Categorical and K-theoretic Hall algebras for quivers with potential

TL;DR

This paper develops a categorification of Hall algebras for quivers with potential, connecting them to Yangians and quantum affine algebras through K-theoretic and geometric methods.

Contribution

It constructs a categorified Hall algebra using categories of singularities and establishes a wall-crossing theorem, linking to quantum groups and Yangians.

Findings

Constructed a categorification of Hall algebras for quivers with potential.

Proved a wall-crossing theorem for K-theoretic Hall algebras.

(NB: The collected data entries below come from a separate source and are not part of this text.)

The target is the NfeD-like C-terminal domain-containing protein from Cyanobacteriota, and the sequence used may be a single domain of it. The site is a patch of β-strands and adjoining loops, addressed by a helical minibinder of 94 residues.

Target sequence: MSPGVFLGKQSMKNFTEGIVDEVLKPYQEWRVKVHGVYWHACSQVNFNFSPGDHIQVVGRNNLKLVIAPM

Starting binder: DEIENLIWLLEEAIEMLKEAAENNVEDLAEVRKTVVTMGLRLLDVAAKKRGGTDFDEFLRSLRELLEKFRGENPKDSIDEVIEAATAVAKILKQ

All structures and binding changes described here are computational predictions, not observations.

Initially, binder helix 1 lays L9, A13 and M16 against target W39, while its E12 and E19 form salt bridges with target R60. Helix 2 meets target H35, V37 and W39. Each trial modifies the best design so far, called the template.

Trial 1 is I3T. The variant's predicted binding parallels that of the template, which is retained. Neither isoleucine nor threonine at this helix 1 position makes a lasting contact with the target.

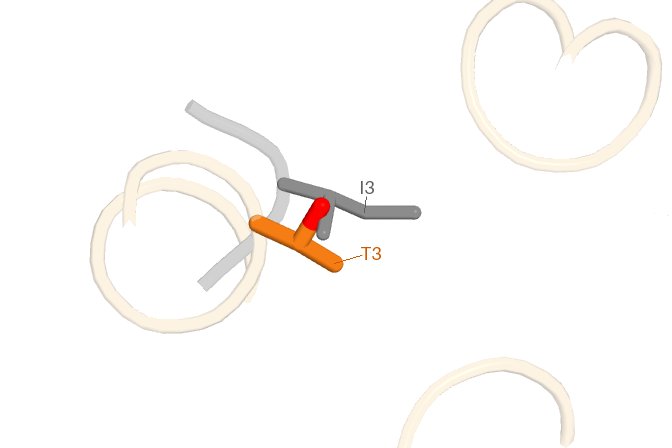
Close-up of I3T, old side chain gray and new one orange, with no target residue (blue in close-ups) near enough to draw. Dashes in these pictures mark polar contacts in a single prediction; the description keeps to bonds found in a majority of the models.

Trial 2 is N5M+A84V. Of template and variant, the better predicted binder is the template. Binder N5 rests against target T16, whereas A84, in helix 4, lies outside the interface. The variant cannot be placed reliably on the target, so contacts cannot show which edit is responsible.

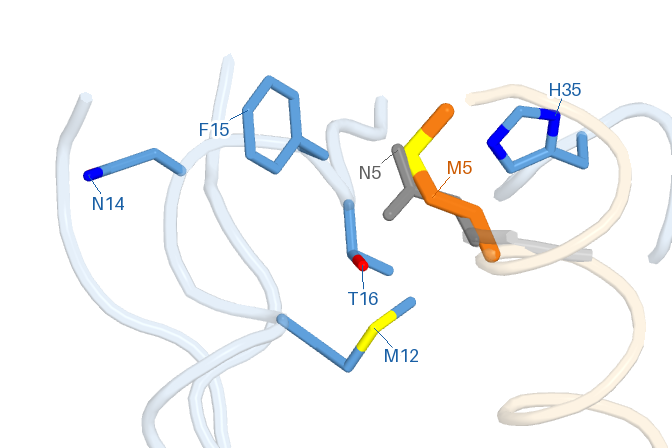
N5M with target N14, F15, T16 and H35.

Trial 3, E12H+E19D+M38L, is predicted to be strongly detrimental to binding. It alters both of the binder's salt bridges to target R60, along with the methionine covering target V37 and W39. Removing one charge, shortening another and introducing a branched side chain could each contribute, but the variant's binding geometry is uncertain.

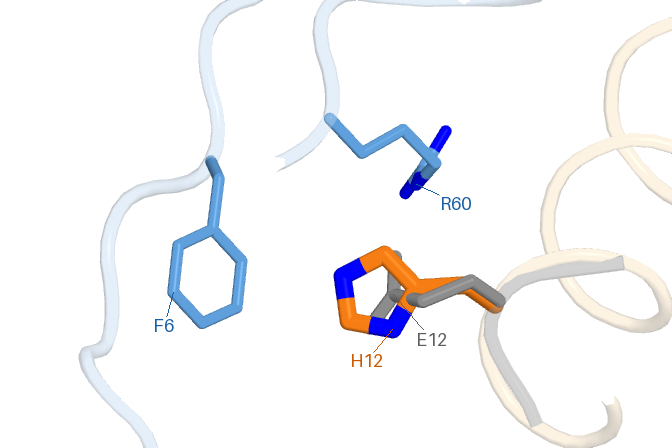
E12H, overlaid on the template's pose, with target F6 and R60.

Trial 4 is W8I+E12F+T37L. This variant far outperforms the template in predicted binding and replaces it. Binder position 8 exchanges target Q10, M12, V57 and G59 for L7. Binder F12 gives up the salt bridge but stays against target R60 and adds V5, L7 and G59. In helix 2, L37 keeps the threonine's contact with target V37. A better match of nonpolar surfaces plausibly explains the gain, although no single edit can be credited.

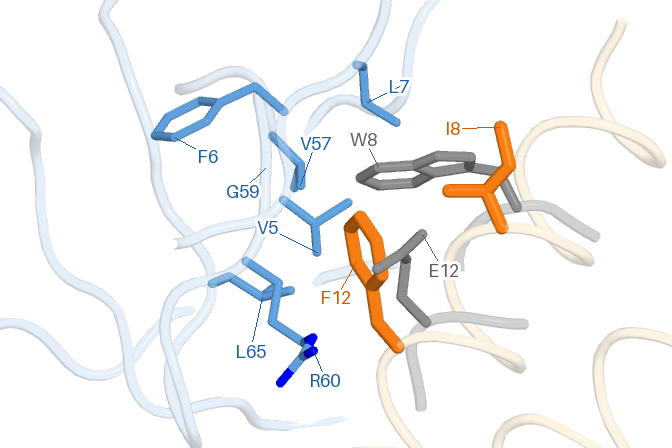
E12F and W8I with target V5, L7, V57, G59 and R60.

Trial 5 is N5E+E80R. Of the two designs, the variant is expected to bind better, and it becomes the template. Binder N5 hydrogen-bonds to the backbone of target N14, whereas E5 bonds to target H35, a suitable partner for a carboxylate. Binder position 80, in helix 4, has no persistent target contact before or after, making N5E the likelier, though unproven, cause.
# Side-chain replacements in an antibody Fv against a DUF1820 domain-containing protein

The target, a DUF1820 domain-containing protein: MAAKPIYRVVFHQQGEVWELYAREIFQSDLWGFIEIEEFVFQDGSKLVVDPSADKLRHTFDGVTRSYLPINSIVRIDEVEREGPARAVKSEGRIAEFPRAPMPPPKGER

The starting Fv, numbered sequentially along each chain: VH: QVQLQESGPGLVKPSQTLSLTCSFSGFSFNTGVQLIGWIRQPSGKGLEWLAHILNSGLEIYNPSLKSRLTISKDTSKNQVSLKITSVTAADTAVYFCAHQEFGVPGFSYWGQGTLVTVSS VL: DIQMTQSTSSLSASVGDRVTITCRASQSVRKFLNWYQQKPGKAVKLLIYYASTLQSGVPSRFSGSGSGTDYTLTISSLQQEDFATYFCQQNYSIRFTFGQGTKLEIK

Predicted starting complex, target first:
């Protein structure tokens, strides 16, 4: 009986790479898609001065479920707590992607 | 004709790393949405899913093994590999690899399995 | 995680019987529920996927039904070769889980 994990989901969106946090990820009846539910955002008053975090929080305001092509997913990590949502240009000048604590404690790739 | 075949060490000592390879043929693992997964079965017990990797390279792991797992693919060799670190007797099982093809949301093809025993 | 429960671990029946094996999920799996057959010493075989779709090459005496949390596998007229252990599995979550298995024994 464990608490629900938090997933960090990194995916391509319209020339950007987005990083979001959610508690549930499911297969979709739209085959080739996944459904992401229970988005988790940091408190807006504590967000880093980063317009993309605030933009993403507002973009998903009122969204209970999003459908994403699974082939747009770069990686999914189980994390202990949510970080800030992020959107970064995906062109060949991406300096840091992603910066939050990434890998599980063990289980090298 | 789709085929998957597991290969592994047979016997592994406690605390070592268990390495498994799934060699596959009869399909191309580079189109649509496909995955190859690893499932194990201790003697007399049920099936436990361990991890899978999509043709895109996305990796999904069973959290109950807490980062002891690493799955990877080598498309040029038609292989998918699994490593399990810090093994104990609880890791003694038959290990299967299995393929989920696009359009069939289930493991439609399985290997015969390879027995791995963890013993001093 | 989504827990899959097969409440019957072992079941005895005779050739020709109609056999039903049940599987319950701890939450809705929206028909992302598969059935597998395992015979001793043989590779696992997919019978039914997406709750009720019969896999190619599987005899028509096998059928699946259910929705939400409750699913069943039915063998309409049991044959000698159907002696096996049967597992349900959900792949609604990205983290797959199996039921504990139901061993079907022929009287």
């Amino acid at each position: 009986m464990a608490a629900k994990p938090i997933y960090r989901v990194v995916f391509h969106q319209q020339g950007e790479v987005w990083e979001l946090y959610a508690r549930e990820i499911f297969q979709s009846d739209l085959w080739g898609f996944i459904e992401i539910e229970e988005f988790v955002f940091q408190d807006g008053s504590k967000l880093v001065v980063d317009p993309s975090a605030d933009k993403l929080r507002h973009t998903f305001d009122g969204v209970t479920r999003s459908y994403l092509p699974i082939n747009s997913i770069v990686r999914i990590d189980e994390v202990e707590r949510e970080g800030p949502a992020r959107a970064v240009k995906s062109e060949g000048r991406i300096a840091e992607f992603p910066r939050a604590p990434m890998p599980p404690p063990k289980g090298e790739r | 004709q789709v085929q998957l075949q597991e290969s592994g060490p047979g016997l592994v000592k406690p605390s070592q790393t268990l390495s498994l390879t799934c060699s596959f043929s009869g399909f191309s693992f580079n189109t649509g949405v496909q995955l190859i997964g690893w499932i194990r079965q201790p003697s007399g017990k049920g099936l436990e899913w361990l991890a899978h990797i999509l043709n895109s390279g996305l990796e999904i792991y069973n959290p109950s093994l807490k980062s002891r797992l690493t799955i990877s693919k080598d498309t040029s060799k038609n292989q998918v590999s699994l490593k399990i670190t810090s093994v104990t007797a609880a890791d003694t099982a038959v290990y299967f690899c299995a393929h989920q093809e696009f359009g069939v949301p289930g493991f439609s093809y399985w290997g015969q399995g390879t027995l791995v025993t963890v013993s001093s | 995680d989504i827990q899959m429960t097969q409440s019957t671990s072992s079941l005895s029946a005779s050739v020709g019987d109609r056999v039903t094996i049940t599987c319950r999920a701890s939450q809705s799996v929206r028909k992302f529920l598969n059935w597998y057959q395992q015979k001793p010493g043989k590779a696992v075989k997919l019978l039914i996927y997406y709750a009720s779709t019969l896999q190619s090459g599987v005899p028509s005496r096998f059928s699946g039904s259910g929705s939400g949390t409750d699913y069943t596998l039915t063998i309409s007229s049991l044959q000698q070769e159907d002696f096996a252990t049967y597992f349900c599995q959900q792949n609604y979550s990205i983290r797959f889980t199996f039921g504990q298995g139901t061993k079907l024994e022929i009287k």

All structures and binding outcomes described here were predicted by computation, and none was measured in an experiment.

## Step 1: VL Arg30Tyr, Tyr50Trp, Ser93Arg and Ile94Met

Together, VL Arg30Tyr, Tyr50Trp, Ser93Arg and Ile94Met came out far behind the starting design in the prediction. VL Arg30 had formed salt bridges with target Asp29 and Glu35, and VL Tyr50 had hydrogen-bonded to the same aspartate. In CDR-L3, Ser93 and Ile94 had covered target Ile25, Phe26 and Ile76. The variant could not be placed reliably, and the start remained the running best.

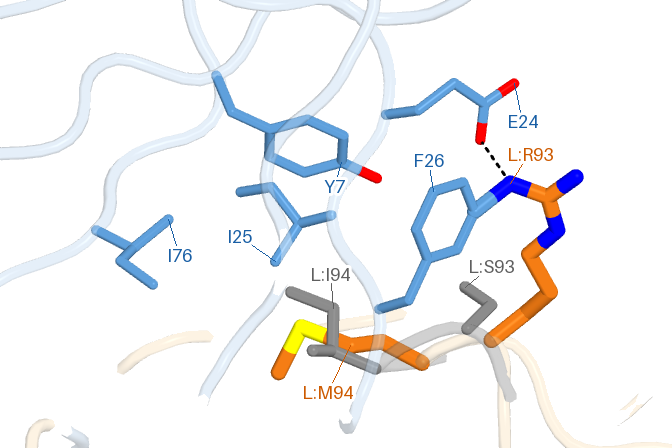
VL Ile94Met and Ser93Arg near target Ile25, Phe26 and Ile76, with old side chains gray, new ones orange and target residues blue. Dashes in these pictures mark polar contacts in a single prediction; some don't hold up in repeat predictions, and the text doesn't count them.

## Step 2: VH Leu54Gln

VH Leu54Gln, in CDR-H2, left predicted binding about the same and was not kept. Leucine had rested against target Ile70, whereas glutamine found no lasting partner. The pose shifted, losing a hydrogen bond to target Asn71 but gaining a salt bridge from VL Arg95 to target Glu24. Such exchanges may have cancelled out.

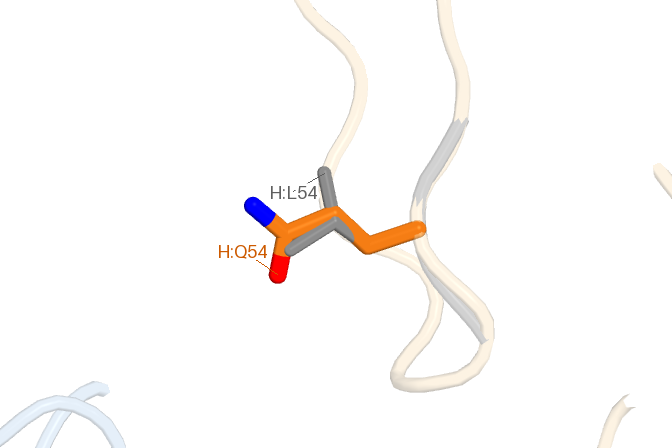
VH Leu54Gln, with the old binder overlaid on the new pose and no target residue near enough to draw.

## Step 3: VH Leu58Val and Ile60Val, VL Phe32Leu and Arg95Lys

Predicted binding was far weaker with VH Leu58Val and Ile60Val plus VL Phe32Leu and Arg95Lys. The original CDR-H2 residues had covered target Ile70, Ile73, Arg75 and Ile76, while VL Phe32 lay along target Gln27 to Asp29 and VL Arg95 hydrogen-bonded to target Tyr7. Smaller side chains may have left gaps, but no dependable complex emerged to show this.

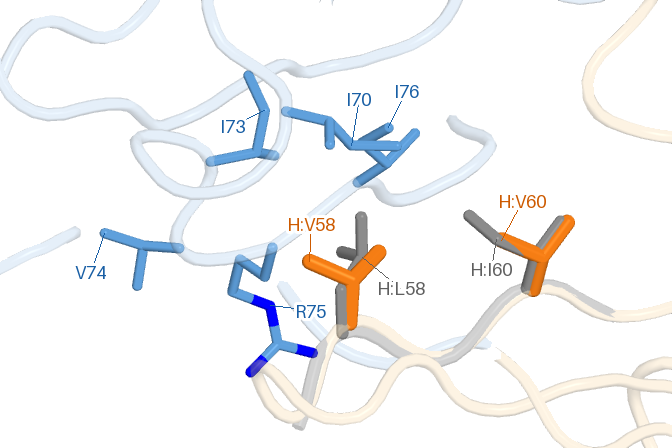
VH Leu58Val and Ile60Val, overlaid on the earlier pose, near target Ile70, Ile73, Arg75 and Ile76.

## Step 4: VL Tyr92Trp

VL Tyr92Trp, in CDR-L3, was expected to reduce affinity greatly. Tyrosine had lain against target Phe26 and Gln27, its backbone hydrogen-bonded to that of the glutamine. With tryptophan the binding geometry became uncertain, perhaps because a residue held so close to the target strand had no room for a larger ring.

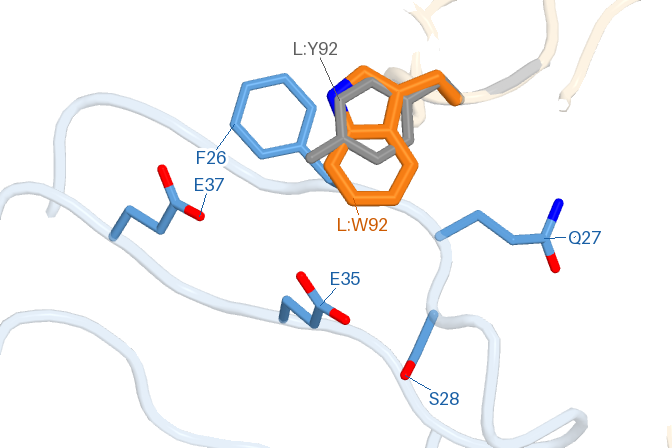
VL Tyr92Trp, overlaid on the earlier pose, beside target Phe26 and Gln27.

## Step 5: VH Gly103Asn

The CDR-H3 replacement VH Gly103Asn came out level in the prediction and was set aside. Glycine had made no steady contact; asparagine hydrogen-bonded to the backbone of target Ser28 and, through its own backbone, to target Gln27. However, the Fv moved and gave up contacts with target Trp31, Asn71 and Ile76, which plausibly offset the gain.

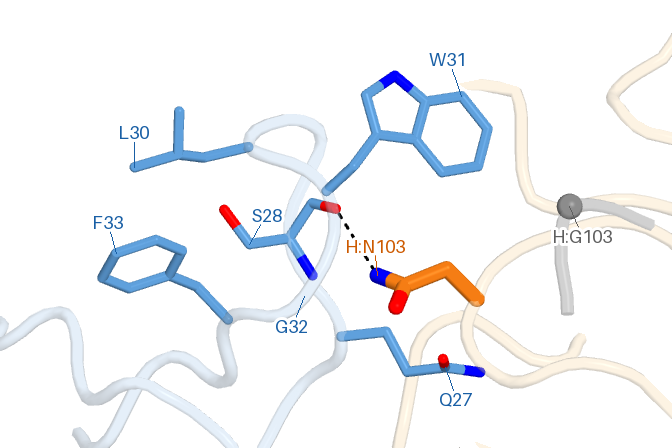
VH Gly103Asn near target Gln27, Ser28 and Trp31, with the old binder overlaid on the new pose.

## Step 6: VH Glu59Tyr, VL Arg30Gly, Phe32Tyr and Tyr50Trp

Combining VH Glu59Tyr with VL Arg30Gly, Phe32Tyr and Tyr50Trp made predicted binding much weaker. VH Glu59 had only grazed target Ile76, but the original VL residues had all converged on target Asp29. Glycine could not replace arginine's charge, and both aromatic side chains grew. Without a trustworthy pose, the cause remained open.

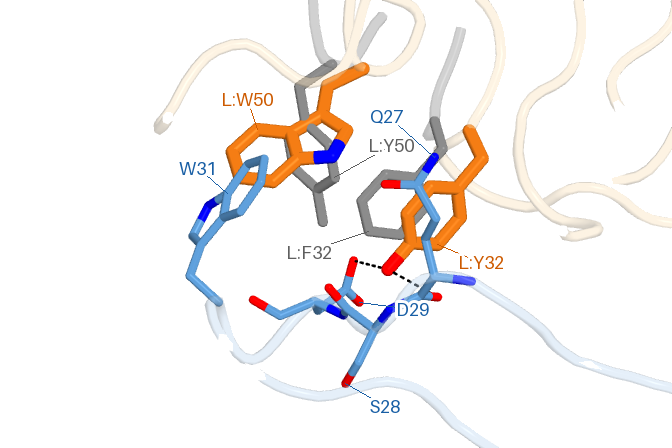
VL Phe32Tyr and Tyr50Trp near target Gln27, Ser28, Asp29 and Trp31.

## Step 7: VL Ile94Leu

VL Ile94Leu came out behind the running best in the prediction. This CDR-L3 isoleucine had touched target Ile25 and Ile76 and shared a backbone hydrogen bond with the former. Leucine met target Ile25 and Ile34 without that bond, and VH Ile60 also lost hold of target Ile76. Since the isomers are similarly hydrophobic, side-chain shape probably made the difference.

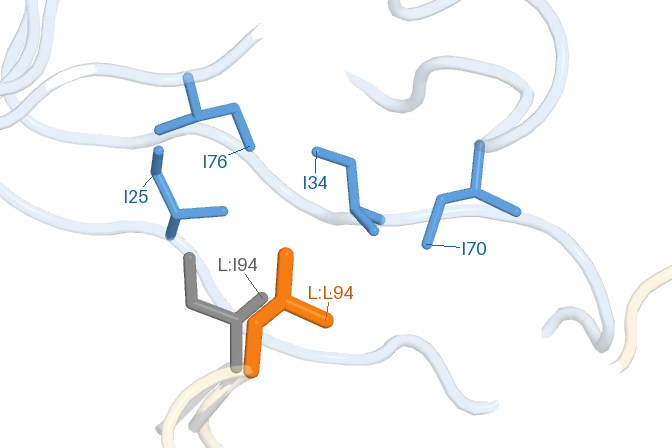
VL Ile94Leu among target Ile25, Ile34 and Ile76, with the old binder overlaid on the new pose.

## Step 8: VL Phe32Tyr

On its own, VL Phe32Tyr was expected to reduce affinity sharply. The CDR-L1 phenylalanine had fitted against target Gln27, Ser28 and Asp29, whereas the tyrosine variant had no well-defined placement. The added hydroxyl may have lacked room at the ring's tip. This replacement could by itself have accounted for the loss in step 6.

Expected to recover the positive part of quantum affine algebras.

Abstract

Given a quiver with potential $(Q,W)$, Kontsevich-Soibelman constructed a Hall algebra on the critical cohomology of the stack of representations of $(Q,W)$. Special cases of this construction are related to work of Nakajima, Varagnolo, Schiffmann-Vasserot, Maulik-Okounkov, Yang-Zhao etc. about geometric constructions of Yangians and their representations; indeed, given a quiver $Q$, there exists an associated pair $\left(\widetilde{Q},\widetilde{W}\right)$ whose CoHA is conjecturally the positive half of the Maulik-Okounkov Yangian $Y_{\text{MO}}(\mathfrak{g}_Q)$. For a quiver with potential $(Q,W)$, we follow a suggestion of Kontsevich-Soibelman and study a categorification of the above algebra constructed using categories of singularities. Its Grothendieck group is a K-theoretic Hall algebra (KHA) for quivers with potential. We construct representations using framed quivers and we prove a wall-crossing theorem for KHAs. We expect the KHA for $\left(\widetilde{Q},\widetilde{W}\right)$ to recover the positive part of quantum affine algebra $U_q\left(\widehat{\mathfrak{g}_Q}\right)$ defined by Okounkov-Smirnov.